THE ADRENALINE PARADOX

Apart from their adrenergic action, commercially available preparations of adrenaline usually contain as a preservative, sodium metabisulfite. Sodium metabisulfite is commonly used as an antioxidant in the food and pharmaceutical industries. There are reports of hypersensitivity, anaphylaxis, and even death from Kounis syndrome from sulfite administration. Anaphylactoid shock has been reported during epidural anesthesia for cesarean section, in which the responsible agent was metabisulfite, as additive agent of adrenaline-containing local anesthetic.[33] This situation poses a therapeutic dilemma in the sulfite-sensitized patients who suffer from anaphylactic shock. Only few physicians are aware of this treacherous association. Although adrenaline is still the primary drug for anaphylaxis, avoidance of medications that contain metabisulfites as preservatives, including adrenaline, is suggested for patients with definite sensitization to sulfites. In this situation, a possible alternative is glucagon which has been used successfully for treatment of anaphylaxis in patients taking β-blockers.[34] Today, sulfite-free adrenaline is available (American Regent Inc, USA) for patients sensitive to sulfites.

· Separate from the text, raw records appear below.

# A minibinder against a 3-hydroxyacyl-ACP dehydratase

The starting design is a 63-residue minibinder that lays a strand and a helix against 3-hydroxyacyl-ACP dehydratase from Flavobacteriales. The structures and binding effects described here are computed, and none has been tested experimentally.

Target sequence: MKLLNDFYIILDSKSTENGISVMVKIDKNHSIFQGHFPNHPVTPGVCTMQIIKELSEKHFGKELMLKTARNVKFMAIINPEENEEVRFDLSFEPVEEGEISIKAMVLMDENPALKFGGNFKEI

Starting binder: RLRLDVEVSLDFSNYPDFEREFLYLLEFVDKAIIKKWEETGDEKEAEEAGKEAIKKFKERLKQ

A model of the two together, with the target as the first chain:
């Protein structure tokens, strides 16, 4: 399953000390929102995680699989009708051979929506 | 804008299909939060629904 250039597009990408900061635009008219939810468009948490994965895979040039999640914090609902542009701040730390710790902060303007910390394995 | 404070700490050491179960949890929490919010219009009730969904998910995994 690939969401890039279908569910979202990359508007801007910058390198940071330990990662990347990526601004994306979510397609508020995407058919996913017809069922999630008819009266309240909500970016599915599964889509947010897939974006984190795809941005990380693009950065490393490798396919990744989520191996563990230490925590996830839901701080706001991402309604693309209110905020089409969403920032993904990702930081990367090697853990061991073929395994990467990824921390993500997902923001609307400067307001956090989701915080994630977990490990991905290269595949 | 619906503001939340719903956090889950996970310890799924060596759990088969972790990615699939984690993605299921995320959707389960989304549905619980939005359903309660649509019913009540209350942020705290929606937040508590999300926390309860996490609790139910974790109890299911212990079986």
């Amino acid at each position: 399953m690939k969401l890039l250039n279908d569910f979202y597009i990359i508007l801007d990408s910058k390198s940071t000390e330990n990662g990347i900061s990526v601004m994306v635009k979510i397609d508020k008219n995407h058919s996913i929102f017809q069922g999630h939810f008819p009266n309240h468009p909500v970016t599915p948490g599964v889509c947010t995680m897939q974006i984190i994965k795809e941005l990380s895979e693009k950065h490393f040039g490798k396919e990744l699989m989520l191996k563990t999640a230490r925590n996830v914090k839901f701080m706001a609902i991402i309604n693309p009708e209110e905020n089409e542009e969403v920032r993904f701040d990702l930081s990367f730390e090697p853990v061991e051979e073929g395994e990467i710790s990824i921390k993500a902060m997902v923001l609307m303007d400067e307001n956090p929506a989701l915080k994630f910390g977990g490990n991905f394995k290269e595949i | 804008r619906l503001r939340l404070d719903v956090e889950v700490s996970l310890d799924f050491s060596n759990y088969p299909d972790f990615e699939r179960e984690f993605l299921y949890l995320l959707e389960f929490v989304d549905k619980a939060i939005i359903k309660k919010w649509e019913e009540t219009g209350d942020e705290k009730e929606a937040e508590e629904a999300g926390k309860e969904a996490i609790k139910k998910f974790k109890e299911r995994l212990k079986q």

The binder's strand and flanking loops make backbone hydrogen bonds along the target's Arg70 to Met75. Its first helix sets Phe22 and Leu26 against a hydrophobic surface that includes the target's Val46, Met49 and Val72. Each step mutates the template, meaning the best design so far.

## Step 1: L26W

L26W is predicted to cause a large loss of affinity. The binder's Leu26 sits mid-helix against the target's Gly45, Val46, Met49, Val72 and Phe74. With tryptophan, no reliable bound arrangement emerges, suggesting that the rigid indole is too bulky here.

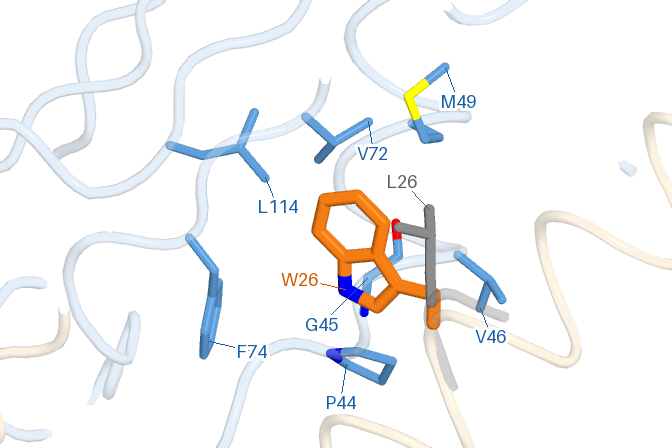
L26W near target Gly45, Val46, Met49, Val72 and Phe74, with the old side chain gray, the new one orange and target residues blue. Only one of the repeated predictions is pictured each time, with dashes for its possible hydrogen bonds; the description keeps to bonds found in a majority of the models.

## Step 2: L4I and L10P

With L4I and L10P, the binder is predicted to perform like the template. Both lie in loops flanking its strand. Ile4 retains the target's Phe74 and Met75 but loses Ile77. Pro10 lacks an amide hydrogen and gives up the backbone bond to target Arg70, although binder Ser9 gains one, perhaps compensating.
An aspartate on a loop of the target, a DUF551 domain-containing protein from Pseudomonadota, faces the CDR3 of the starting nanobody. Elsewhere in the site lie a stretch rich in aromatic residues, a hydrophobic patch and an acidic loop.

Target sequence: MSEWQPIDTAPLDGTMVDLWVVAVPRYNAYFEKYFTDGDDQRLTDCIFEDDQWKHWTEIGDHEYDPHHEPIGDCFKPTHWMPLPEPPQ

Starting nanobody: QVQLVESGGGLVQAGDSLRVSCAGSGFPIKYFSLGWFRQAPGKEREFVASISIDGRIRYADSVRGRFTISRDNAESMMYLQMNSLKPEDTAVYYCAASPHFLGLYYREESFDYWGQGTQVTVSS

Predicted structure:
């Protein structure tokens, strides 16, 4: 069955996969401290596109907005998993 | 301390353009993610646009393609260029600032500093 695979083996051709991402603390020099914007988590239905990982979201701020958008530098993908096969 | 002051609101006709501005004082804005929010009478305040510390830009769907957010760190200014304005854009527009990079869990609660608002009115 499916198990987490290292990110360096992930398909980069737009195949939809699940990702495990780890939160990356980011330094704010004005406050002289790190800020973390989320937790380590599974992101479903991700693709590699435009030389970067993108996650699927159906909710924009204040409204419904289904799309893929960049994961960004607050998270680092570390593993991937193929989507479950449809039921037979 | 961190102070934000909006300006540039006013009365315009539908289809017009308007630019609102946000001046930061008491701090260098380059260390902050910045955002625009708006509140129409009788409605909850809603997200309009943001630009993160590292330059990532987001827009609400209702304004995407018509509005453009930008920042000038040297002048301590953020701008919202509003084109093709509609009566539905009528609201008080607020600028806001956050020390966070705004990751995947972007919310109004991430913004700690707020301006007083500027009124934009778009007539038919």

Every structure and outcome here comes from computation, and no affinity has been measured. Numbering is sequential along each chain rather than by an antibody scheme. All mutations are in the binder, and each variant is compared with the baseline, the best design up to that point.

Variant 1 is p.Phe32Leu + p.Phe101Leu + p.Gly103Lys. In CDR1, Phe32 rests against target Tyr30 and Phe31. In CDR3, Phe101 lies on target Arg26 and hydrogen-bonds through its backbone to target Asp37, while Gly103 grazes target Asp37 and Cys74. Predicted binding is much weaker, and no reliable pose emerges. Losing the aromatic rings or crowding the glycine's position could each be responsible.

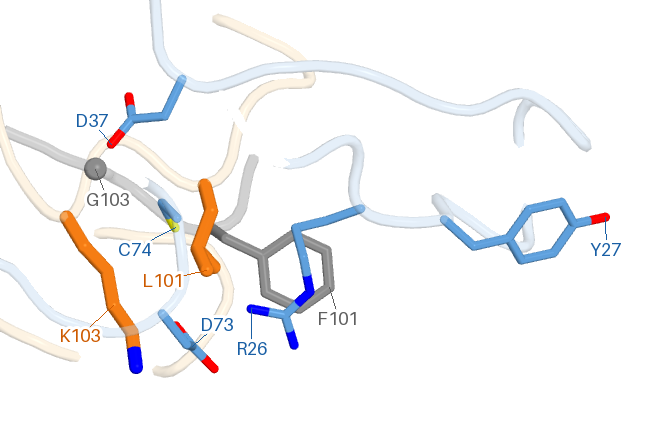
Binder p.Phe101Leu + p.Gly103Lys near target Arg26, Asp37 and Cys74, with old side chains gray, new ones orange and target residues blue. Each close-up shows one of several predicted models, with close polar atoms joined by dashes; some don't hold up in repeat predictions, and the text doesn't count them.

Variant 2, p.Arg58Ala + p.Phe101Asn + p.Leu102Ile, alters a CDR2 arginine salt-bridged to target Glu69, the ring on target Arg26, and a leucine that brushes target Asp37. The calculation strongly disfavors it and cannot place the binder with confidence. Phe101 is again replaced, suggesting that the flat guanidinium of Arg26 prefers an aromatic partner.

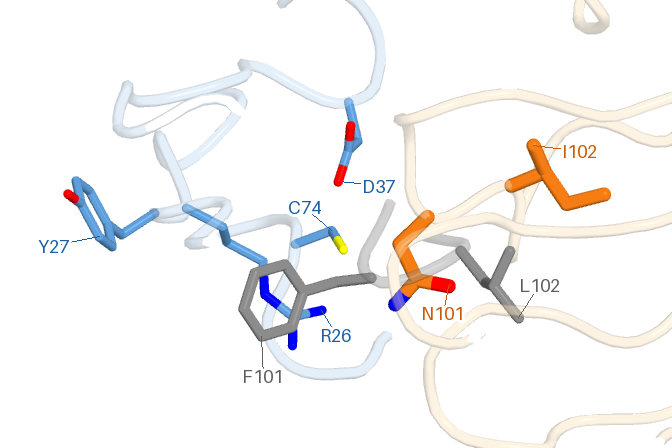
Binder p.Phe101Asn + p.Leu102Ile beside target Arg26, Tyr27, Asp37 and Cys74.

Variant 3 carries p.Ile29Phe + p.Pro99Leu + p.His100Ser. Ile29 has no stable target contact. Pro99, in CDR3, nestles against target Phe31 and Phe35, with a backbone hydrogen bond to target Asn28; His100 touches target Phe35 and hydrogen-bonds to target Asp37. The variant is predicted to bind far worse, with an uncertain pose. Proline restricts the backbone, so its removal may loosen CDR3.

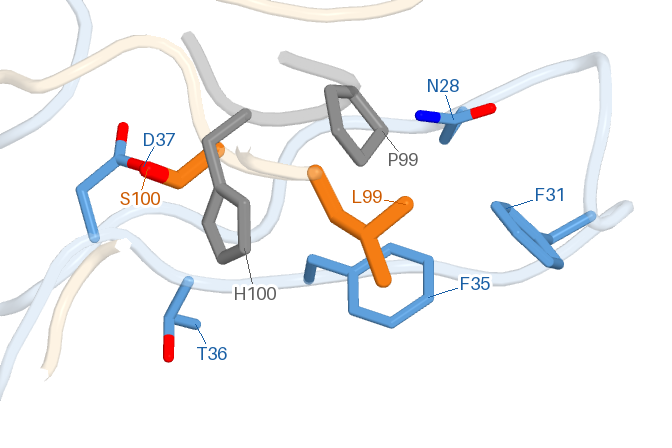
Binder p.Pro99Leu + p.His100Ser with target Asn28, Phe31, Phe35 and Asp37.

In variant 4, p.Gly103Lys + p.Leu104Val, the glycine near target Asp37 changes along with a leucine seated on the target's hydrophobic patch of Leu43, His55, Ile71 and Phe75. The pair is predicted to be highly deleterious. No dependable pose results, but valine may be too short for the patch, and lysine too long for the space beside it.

Fortunately, the described patient received repeated doses of adrenaline and had an excellent and quick recovery with uneventful course.

CONCLUSION

Mother Nature has given to us, on several occasions, natural paradigms of how to treat but also several paradoxes of how not to treat. Every physician should bring in mind that commonly used, generally safe drugs, may occasionally cause serious anaphylactic effects. Such drugs may also join forces in order to do their adverse effect. Thus, careful patient history and consideration for drug side effects and allergy should be taken into account before use. The decision to prescribe a drug where there is a history of previous adverse reactions requires careful assessment of the risks and potential benefits. We all as physicians should always have in mind the Aristotle's (384-322 B.C.) dictum:

“Not many is the good, but in the good, the many” (Ouk en tō Pollo to eu, but en to eu to poly=ΟΥΚ ΕΝ ΤΩ ΠΟΛΛΩ ΤΟ ΕΥ ΑΛΛΑ ΕΝ ΤΩ ΕΥ ΤΟ ΠΟΛΥ).